Records for this exercise —
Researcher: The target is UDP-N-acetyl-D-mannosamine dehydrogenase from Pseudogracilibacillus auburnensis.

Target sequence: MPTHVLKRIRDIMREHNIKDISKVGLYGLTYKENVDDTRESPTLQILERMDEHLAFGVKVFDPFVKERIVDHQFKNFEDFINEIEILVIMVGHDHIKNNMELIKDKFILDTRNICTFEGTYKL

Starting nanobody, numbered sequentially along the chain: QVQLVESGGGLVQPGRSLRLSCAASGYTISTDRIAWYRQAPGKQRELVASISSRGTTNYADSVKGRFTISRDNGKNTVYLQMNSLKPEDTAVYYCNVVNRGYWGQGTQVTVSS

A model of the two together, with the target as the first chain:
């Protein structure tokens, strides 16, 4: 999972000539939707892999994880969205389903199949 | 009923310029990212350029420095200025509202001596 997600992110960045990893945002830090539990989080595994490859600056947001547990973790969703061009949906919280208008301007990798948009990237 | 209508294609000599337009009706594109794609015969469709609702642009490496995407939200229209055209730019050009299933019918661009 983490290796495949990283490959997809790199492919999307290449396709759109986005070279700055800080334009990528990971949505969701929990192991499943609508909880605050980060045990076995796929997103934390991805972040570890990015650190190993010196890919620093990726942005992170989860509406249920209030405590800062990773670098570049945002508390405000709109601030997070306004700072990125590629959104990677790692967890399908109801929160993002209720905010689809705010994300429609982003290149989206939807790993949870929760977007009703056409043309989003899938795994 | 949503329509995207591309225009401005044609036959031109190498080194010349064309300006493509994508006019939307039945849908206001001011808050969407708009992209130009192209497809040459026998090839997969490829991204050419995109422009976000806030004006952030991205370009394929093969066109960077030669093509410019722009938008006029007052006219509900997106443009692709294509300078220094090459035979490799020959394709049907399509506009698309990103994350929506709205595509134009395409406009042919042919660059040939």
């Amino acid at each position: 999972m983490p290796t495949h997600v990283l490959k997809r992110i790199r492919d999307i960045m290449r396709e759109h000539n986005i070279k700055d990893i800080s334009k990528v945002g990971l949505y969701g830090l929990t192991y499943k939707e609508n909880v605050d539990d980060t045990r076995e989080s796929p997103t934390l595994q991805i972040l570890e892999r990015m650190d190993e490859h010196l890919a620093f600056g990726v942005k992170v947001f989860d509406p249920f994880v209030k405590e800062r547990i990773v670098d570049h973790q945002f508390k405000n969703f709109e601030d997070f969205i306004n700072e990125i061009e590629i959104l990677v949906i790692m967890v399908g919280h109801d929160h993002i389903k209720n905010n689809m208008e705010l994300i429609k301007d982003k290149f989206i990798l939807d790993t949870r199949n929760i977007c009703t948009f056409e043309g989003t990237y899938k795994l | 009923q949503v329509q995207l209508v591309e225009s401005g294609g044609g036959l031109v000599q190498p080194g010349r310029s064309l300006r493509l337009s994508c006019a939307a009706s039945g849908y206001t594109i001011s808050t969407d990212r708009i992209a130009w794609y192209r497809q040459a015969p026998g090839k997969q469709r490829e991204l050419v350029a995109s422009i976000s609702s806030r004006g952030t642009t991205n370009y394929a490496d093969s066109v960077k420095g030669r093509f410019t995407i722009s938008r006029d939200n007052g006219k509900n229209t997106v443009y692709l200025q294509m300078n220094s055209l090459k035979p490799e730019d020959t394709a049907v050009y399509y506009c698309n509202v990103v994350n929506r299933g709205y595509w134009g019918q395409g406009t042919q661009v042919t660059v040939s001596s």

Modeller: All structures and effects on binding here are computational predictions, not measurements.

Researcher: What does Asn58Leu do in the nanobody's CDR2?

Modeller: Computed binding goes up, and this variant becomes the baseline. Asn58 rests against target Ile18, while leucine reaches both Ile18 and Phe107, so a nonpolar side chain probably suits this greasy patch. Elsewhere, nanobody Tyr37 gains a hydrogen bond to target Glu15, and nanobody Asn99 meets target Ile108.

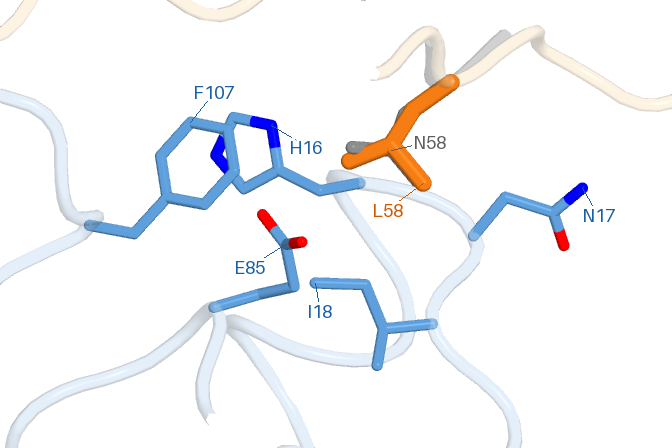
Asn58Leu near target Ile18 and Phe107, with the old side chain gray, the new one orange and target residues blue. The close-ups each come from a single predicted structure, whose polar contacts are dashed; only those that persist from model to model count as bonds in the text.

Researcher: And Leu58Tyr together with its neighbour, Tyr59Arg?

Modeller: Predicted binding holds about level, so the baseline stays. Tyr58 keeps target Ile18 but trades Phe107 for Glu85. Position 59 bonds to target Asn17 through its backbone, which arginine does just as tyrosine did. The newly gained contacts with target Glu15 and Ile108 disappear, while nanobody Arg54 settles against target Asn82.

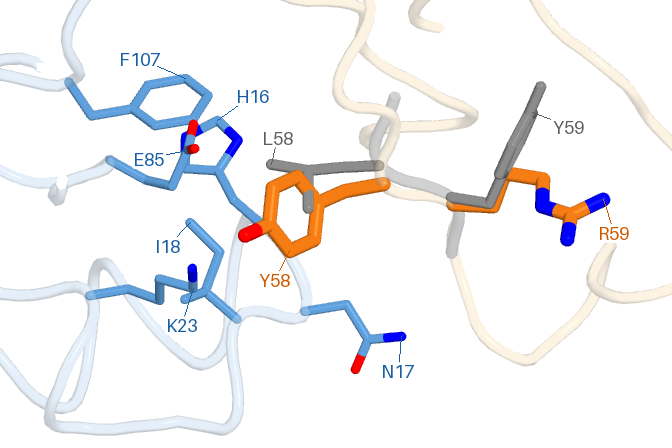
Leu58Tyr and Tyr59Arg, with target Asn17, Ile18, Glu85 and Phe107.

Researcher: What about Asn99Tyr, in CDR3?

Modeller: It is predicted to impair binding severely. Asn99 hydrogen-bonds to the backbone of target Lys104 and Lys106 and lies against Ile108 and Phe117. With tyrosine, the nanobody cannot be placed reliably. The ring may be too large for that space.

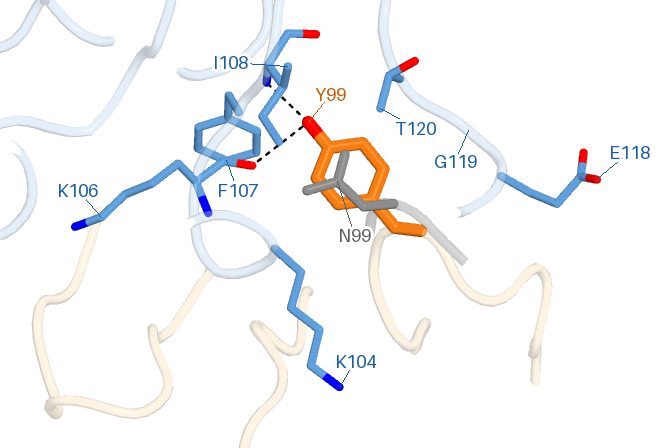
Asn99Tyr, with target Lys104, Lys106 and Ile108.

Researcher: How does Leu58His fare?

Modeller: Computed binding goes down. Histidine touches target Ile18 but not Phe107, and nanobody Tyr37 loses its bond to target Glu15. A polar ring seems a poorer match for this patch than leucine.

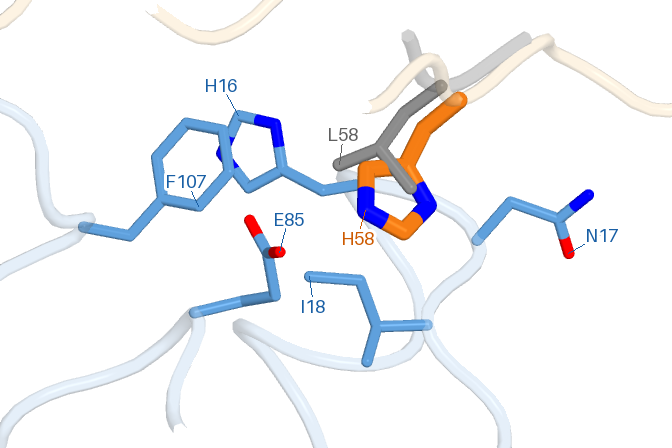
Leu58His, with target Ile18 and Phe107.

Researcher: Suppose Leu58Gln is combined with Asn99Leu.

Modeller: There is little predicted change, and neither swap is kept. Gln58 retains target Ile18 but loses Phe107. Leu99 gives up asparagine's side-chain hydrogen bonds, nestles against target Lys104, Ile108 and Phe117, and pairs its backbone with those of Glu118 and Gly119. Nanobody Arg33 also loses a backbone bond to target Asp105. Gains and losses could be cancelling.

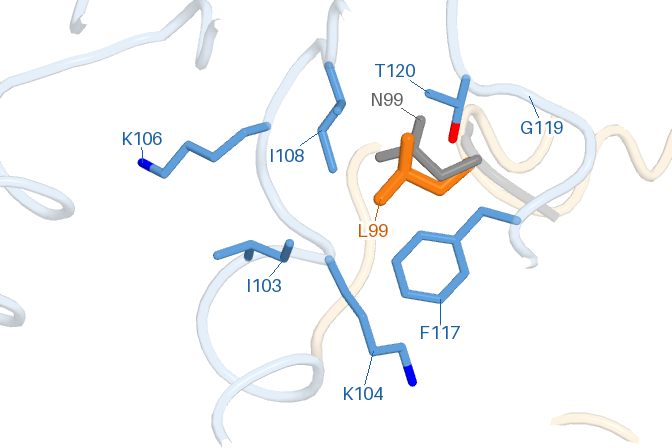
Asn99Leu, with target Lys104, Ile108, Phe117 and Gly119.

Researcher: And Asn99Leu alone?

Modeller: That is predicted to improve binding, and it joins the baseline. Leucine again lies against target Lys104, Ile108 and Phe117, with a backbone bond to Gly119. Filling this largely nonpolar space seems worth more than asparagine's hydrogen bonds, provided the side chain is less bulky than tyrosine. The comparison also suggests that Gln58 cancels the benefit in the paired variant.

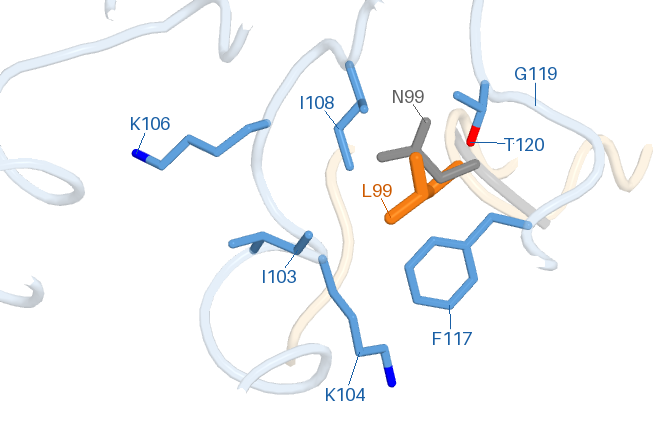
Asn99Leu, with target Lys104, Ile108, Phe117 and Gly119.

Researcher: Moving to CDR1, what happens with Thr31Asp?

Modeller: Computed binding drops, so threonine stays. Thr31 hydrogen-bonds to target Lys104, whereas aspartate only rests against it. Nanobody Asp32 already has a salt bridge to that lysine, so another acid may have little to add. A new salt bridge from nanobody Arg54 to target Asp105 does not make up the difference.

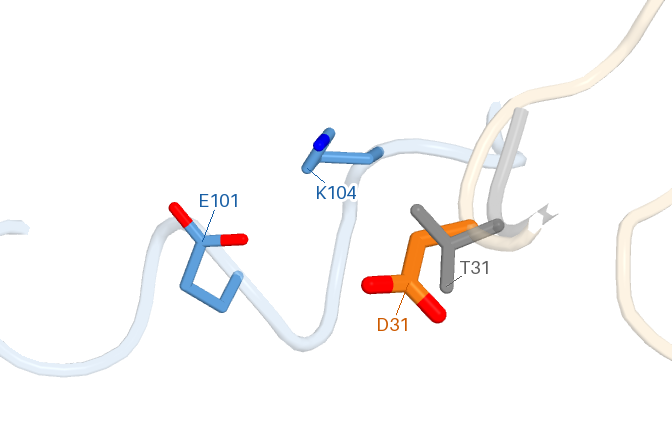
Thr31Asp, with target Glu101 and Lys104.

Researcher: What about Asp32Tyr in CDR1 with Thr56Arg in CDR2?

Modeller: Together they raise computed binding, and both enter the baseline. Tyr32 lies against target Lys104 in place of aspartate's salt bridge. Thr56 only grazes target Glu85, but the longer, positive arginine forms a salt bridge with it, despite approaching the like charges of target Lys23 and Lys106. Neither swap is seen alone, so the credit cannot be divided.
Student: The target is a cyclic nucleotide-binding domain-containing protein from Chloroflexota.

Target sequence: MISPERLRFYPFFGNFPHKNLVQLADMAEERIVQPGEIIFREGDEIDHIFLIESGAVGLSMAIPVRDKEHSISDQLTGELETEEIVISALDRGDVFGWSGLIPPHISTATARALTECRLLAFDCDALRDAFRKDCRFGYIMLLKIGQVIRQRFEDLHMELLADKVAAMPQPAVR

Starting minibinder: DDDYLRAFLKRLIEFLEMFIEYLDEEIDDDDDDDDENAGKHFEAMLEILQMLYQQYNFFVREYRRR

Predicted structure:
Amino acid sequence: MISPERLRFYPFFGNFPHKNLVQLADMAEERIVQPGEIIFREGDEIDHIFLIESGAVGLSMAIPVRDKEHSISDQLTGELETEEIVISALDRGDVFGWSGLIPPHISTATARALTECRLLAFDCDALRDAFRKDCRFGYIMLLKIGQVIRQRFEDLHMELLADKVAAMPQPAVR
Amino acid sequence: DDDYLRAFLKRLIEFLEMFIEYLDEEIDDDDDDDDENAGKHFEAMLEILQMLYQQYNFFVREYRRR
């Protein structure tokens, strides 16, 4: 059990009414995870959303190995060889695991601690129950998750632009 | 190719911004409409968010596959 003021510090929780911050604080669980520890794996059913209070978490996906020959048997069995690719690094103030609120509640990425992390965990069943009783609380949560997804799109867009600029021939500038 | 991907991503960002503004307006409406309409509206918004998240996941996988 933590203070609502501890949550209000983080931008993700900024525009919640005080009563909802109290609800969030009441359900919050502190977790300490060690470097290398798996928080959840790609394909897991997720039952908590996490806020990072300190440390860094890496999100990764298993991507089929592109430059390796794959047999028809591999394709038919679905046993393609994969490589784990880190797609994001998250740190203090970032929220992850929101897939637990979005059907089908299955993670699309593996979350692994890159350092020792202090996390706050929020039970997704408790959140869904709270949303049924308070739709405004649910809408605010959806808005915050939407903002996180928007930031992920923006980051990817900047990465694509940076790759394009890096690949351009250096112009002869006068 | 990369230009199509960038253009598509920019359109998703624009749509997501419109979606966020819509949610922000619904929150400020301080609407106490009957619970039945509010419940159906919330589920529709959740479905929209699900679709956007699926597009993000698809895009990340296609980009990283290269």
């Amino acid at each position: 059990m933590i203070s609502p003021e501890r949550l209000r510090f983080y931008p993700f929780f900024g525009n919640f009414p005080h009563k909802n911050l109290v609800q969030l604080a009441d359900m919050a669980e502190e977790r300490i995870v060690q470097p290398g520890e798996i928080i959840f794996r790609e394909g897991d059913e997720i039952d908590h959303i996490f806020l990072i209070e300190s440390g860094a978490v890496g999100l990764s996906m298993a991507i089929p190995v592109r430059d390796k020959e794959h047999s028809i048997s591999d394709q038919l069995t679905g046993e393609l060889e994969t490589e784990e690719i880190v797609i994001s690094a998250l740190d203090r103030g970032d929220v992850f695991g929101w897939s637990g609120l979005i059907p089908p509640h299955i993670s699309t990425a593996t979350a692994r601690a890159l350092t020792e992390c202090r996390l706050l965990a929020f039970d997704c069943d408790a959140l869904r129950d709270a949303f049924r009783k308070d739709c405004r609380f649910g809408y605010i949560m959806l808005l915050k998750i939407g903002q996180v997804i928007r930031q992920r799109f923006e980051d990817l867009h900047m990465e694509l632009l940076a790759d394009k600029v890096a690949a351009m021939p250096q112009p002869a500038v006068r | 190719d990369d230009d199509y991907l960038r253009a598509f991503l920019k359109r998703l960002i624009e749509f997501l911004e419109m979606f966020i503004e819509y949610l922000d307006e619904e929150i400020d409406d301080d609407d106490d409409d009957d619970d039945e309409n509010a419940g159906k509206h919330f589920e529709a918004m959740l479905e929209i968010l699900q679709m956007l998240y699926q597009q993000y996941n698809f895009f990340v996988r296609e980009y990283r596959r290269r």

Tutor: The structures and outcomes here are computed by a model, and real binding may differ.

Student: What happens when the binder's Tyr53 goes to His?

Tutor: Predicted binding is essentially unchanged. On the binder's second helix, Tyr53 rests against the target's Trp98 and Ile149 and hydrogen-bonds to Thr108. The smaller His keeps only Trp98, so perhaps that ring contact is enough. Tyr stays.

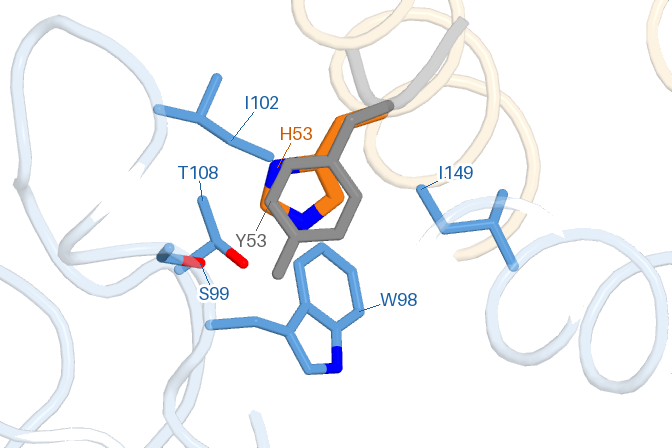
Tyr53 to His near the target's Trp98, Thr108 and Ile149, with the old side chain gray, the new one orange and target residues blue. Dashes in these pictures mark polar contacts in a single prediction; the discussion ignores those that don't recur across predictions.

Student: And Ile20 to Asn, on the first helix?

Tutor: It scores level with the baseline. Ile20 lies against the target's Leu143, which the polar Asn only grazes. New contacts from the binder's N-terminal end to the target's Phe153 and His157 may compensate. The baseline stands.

What is expected —
Copy exactly. Start at the line containing "Student: And Ile20" and continue through the last line of the records.

Task answer —
Student: And Ile20 to Asn, on the first helix?

Tutor: It scores level with the baseline. Ile20 lies against the target's Leu143, which the polar Asn only grazes. New contacts from the binder's N-terminal end to the target's Phe153 and His157 may compensate. The baseline stands.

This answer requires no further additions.